I want to talk to you today about your colon- an internal organ that gets ignored. And ignoring problems with your colon can be fatal.
Colon cancer is serious. Colon cancer is the second most populous cancer among men and women. It continues to affect the lives of those diagnosed and their families. It is estimated that more than 50,000 people will die from colon cancer this year. And this is just in the United States.
Not to sound too gloom and doom, but colon cancer symptoms are often ignored. There are a lot of misconceptions that make the disease spread rampantly. For starters, colon cancer is characterized as “man’s disease,” meaning it only affects men. This could be further from the truth. Women only trail men by colon cancer diagnosis by seven percent. This disease affects men and women almost equally, and men AND women should be cautious about it.
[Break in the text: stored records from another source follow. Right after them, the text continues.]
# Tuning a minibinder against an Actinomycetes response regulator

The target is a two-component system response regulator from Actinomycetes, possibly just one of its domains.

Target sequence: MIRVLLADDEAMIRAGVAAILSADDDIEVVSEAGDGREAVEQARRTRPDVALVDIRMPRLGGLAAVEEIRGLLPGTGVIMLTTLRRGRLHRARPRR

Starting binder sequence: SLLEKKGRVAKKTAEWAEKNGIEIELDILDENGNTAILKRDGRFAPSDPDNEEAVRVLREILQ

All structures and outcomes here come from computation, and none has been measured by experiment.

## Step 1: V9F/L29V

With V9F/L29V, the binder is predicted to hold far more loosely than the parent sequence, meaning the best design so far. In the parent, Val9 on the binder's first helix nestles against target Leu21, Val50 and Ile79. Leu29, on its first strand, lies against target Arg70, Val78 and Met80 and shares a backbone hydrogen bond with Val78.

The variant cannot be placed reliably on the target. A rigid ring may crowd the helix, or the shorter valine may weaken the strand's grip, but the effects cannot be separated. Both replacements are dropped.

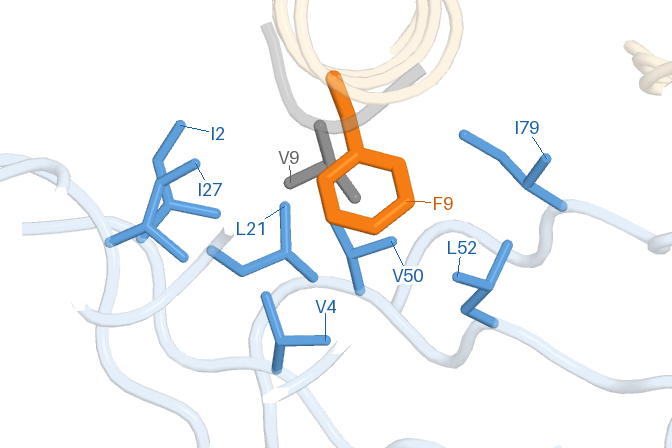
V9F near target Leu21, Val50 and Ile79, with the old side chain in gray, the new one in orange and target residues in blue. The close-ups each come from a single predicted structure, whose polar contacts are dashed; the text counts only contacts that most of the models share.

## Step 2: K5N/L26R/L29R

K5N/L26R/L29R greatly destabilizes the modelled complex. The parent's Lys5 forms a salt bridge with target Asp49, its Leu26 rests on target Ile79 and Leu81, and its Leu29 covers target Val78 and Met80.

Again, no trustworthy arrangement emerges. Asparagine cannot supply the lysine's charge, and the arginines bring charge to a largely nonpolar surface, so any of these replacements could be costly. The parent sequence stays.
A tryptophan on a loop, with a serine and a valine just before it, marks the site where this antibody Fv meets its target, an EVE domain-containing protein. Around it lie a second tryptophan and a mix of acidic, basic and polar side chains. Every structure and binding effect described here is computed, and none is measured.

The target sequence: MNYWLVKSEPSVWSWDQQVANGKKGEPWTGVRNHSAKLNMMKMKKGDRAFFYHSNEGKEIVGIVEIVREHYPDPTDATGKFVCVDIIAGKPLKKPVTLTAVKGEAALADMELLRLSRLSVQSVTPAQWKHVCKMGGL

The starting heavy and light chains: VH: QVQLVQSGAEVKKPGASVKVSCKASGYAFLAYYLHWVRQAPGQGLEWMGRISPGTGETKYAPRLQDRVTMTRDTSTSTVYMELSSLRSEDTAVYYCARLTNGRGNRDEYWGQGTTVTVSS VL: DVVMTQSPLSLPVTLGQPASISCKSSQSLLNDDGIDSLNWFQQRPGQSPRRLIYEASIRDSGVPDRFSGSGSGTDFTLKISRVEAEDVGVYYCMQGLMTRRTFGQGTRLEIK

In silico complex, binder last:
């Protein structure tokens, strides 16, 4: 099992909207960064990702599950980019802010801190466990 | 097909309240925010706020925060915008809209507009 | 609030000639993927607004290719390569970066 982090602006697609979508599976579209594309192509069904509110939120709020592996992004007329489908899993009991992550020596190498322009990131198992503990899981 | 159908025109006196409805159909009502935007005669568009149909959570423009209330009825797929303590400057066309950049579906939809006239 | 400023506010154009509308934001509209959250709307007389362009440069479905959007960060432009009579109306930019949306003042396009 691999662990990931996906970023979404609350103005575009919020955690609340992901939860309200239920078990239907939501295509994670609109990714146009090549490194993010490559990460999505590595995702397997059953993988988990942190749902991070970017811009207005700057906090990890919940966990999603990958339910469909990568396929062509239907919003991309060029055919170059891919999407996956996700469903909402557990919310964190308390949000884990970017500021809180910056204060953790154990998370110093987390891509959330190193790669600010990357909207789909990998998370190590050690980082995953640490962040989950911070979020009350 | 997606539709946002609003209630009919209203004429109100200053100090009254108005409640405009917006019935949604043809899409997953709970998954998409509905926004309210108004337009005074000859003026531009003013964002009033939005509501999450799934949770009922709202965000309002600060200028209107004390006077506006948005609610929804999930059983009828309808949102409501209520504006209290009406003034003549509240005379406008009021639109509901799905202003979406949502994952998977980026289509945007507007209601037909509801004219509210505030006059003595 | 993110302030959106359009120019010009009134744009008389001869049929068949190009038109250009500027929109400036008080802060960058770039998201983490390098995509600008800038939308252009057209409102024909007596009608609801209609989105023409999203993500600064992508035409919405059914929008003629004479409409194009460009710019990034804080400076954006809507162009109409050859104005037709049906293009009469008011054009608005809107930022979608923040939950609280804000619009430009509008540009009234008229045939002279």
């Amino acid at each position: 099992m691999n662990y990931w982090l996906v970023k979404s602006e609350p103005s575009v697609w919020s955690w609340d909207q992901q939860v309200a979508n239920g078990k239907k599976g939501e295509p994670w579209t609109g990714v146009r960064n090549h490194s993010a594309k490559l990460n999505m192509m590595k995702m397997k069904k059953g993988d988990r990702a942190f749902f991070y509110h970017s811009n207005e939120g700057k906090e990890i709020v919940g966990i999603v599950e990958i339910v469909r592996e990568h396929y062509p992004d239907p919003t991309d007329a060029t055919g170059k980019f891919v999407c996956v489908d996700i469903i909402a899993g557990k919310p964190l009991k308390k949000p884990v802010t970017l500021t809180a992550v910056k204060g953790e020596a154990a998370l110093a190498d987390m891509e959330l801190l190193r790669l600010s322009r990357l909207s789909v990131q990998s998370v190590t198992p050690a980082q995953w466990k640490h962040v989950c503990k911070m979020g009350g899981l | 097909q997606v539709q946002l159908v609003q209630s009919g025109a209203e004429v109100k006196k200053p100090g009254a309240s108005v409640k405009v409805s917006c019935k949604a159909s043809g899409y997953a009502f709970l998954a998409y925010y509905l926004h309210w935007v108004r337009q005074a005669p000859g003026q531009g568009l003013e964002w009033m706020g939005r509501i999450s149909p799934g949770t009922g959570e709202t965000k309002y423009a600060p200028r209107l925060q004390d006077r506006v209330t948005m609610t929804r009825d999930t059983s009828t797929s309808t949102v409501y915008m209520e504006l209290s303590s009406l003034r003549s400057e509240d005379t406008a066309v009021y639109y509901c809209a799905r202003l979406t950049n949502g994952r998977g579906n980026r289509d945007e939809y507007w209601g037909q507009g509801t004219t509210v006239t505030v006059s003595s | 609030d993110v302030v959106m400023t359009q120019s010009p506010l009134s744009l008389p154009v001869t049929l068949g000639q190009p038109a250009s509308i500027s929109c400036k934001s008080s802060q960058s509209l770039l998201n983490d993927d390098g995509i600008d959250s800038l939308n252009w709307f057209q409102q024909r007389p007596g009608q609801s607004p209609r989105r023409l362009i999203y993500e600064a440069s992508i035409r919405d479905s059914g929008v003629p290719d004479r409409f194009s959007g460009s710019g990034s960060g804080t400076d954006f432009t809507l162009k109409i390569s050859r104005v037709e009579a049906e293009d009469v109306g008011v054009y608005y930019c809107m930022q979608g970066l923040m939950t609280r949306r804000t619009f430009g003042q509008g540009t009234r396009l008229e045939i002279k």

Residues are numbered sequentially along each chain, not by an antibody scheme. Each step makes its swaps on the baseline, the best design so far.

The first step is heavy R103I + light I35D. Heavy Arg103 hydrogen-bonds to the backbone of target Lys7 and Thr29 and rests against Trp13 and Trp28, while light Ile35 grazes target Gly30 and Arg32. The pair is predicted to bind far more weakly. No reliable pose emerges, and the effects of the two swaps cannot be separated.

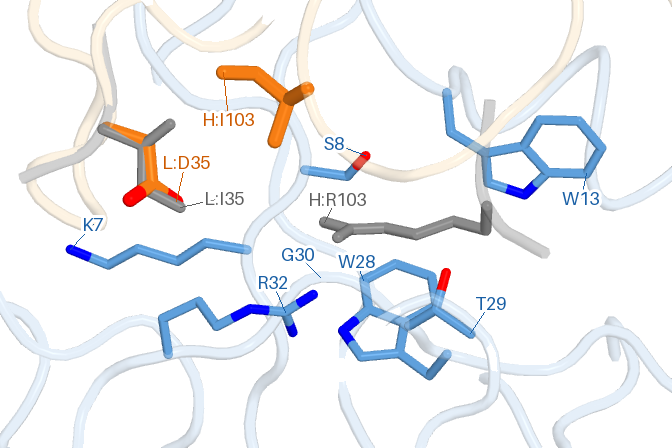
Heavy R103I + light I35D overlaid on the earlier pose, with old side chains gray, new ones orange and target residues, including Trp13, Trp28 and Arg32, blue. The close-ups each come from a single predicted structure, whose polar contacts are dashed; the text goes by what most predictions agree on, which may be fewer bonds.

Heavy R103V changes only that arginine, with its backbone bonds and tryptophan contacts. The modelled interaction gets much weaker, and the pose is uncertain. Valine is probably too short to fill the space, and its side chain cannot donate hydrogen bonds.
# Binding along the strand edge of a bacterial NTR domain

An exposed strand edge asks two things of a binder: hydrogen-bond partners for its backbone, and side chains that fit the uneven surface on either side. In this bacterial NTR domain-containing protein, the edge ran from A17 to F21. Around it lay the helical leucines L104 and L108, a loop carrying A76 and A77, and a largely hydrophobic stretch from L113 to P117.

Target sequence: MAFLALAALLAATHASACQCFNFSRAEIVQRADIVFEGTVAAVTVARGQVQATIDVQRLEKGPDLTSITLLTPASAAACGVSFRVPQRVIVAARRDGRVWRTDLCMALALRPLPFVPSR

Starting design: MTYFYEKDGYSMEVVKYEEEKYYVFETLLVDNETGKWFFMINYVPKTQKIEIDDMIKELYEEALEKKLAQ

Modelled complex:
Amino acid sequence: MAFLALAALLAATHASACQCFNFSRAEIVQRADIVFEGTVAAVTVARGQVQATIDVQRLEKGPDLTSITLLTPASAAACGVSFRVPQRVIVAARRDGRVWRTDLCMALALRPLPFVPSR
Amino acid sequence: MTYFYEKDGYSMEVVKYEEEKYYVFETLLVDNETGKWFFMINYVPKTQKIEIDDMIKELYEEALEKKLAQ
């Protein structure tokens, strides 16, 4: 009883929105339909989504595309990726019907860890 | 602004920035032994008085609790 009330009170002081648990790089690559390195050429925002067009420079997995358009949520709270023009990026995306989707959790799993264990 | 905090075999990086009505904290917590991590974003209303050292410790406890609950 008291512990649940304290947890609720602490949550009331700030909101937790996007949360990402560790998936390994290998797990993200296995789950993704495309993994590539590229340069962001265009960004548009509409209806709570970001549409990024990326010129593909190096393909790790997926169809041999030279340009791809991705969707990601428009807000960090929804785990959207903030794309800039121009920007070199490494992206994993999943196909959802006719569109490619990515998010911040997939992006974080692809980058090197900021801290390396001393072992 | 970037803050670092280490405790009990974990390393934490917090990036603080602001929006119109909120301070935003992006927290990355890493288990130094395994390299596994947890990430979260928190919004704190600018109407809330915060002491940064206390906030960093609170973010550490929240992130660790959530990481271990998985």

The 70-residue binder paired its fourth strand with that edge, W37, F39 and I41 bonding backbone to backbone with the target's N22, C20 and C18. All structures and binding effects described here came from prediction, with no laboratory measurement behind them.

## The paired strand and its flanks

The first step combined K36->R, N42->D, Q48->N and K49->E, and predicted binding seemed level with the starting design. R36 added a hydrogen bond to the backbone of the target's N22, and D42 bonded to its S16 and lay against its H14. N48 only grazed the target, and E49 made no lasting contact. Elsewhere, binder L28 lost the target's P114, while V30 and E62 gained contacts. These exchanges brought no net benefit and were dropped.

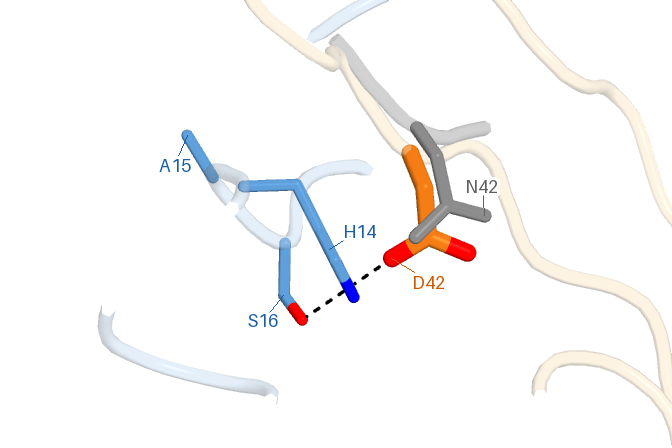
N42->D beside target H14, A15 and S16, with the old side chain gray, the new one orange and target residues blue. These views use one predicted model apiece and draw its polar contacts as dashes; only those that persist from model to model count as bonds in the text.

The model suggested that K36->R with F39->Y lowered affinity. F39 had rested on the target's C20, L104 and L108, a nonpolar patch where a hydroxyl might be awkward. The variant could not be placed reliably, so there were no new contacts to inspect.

Colon cancer is cancer in the digestive tract. The cancer fuels tissue growth that cannot be controlled and form polyps in the large intestine. A polyp is a mucous growth. Most polyps are not cancerous but they can turn cancerous, which is why polyps are often removed when found. It can take years for a polyp to turn cancerous, so why the big deal? Well, when is the last time you have had your colon inspected?
The symptoms of colon cancer are often mistaken as another ailment or disease which makes it difficult to catch. Women who are pregnant are often not diagnosed with colon cancer because the symptoms- rectal bleeding, nausea, vomiting- are similar to pregnancy symptoms. If you ignore the symptoms for years (which is easy to do), you give more time for potential polyps to fester and grow into cancerous growths. Other symptoms are also easily explained away, such as constipation, stomach cramps and gas.
Colon cancer is fast growing and very difficult to treat, which is why it has a high fatality rate. That is why the medical community touts that “prevention is the best treatment.” No one wants to say that it is deadly if left undetected long enough, but that is the simple truth.
Prevention for colon cancer is simple: get regular screenings. Screenings generally take the form of a colonoscopy. A colonoscopy is when your doctor will use a long tube to examine the inside of your colon and rectum. Ouch. Thankfully, you shouldn’t feel or even remember the procedure, and many people complain that preparing for a colonoscopy is worse than the actual thing. Preparing for a colonoscopy can be torturous because you must remove any fecal matter from your colon, which often requires a clear liquid cleanse.
So when should you start getting a colonoscopy? Colon cancer incidents are higher the older you are. You should schedule your first colonoscopy at age 50.
If you are experiencing any symptoms, schedule a visit with your doc. Sure, it might be nothing. But it can also save your life.